A query from a reader this morning revealed that one of the famous Rochdale Pioneers was educated here at Chetham's in the early years of the nineteenth century.

John Bent was born in Ireland but was admitted to Chetham's in 1825, leaving in 1830 to be apprenticed to a glass stainer. He later moved to Rochdale to work as a tailor and became the first tailoring manager of the Rochdale Equitable Pioneers Society. His education at Chetham's obviously served him well, and he taught mathematics to adults at the Pioneers' Sunday School.

The Rochdale Pioneers were the first co-operative society to pay a dividend to members, and were the forerunners of the modern co-operative movement. John Bent was a socialist, and a follower of the social reformer Robert Owen, whose commemorative statue stands outside the Co-operative Building on Corporation Street can almost be seen from Chetham's.

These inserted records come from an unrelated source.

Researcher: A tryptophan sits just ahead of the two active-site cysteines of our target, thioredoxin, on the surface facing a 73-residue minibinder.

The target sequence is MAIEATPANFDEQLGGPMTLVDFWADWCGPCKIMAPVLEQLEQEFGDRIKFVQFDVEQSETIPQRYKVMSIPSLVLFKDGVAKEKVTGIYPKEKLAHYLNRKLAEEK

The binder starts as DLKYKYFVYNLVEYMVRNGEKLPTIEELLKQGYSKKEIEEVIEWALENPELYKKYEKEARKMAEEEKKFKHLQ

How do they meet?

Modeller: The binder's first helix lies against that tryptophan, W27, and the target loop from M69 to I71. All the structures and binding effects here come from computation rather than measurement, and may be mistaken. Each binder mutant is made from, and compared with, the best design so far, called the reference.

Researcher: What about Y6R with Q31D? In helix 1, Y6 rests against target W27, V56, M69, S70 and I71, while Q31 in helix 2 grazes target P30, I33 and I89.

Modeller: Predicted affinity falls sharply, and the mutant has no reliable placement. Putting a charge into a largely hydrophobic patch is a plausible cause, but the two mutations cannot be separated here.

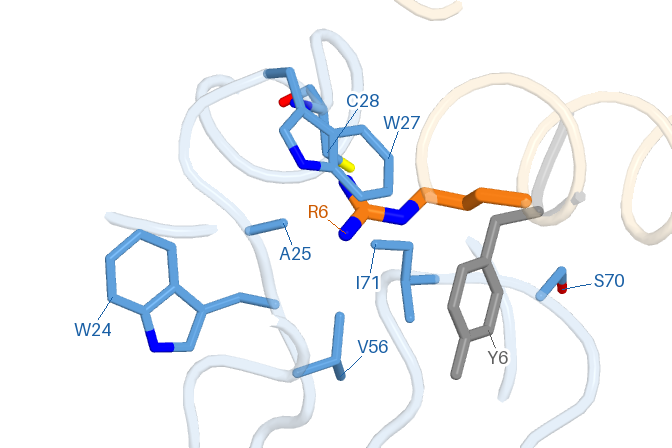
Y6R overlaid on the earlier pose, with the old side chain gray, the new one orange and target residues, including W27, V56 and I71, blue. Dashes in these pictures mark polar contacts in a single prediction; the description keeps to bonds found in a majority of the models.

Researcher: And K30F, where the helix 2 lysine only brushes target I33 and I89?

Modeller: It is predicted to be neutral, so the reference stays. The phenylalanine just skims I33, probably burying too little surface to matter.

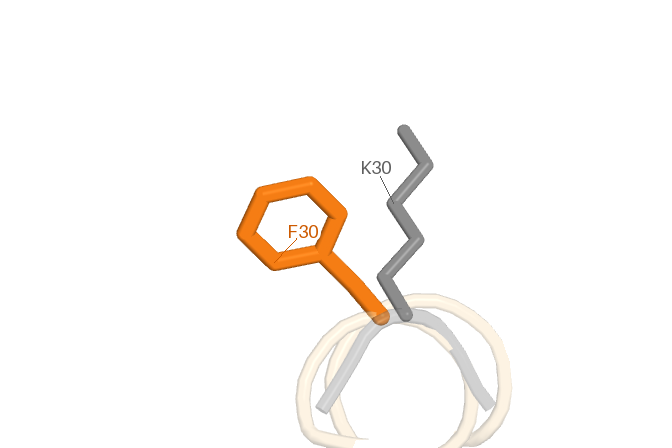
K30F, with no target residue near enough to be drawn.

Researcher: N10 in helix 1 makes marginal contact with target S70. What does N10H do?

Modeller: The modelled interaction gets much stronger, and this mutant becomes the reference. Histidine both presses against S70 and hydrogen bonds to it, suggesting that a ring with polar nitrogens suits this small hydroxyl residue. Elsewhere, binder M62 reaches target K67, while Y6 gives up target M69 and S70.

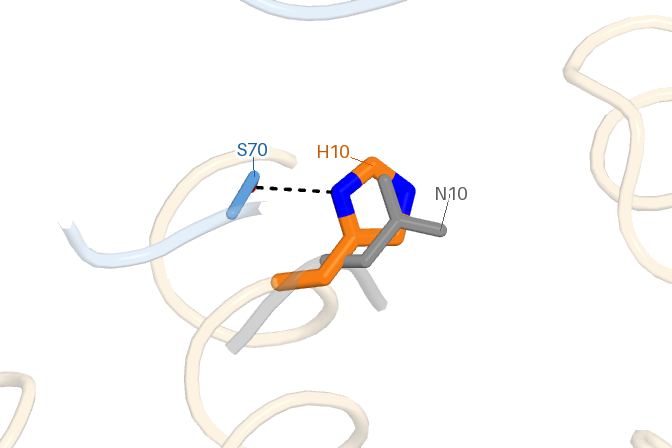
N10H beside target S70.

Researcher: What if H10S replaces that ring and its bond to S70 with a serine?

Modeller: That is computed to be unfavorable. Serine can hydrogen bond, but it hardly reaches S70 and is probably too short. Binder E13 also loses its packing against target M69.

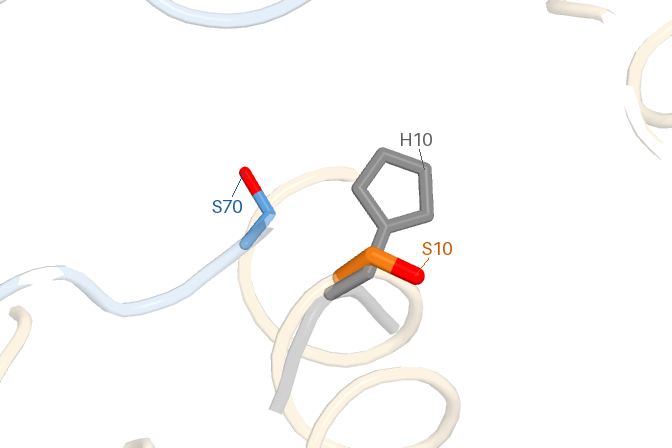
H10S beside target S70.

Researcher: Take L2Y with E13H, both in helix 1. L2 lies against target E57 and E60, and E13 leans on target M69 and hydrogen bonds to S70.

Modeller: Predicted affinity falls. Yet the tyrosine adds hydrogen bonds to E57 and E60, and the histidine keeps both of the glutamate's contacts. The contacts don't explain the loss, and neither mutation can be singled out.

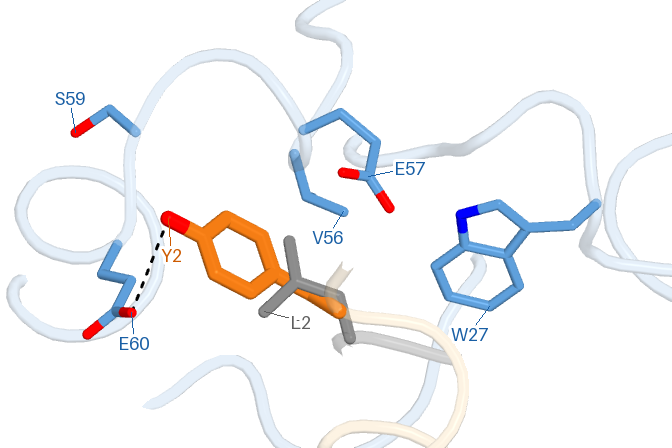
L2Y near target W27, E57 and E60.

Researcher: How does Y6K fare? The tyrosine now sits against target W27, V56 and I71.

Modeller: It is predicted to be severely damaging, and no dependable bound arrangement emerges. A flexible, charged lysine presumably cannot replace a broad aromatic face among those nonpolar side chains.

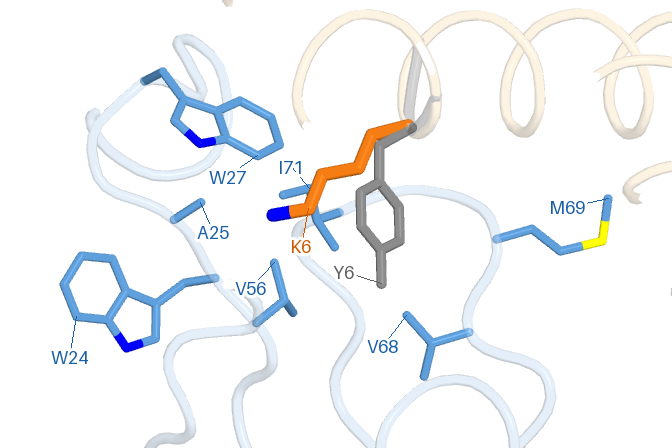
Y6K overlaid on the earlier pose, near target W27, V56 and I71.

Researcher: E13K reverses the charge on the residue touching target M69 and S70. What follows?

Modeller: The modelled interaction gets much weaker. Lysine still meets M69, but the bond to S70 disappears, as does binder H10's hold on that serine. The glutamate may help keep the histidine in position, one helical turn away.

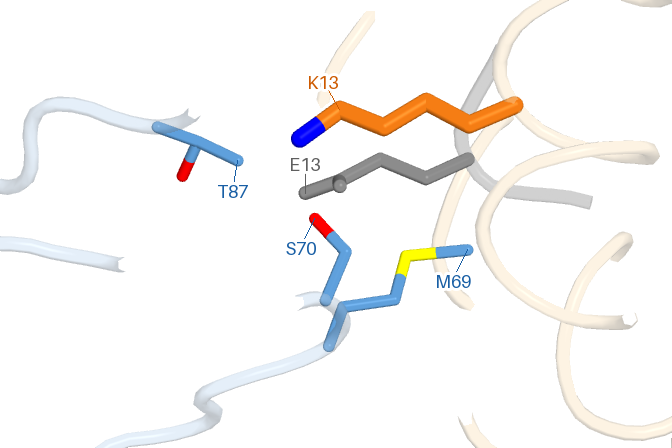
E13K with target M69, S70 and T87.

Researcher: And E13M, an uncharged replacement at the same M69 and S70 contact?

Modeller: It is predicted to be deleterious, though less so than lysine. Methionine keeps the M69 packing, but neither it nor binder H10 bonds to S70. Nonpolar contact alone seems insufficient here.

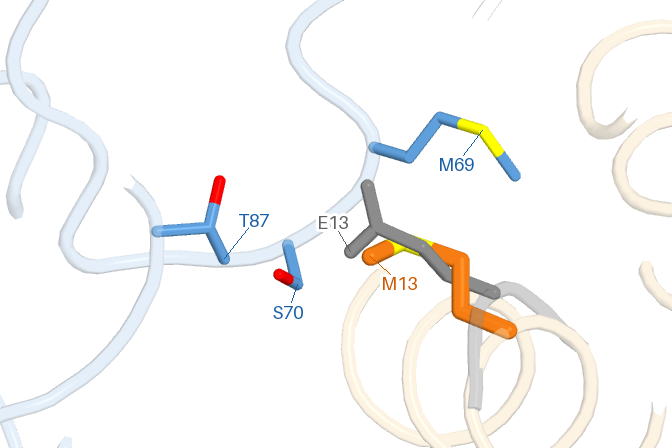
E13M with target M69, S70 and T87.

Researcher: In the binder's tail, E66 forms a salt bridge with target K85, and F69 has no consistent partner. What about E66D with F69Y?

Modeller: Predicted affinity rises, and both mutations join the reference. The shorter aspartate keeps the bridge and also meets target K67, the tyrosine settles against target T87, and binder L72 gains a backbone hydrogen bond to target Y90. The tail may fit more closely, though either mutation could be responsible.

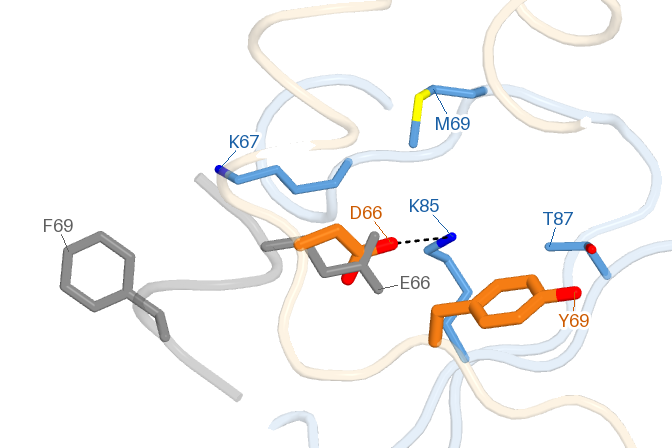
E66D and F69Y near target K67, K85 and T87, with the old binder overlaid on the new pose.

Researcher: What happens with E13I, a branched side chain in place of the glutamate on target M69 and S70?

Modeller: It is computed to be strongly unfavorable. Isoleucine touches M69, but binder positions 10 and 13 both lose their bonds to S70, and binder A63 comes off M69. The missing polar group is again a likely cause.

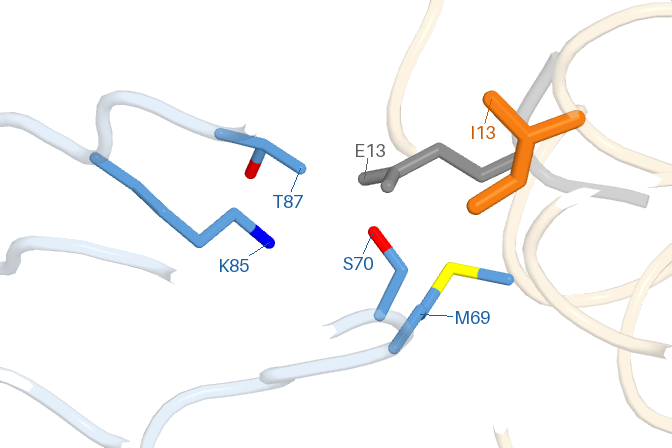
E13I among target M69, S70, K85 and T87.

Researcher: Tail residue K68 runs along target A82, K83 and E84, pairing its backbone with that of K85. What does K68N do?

Read more about John Bent, and see a photograph of him on the Rochdale Pioneers website here.



Wednesday 13 March 2013

Remembering Peterloo


Manchester is famous for its radical politics and this week's entry in the 101 Treasures series looks at the Library's holdings relating to the Peterloo Massacre, surely one of the most scandalous events in the history of the city.

Read more here.

Friday 8 March 2013

How the Library got its books


This week on our 101 Treasures Page we take a look at two manuscripts of great significance. These are the Invoices Book and the Accessions Register, kept in the early years of the Library's existence, and recording every book that was purchased by the Library trustees. Apart from being fascinating and absorbing documents in their own right, they provide an important primary source of evidence for scholars of the book trade in the Early Modern period. In recent years they have been studied in some depth by Matthew Yeo for his doctoral thesis, published as The Acquisition of Books by Chetham's Library, 1655-1700. You can find out more about how Matthew's work contributed to our online catalogue here.


Wednesday 6 March 2013

Ishe Komborera Africa


Library staff travelled down to Oxford last night for the launch of Terence Ranger's book Writing Revolt: An Engagement with African Nationalism 1957-67. The book is dedicated to the memory of John Reed, whose diaries the Library has recently acquired. Ranger's book makes extensive reference to Reed's diaries - which are an important record of the African Liberation movement in Zimbabwe in the 1950s and 60s - and in his Preface he states: 'it will be obvious to any readers of this book how much I owe to John Reed ... John's generosity in making his daily diary available to me has been an enormous source of strength for this book'.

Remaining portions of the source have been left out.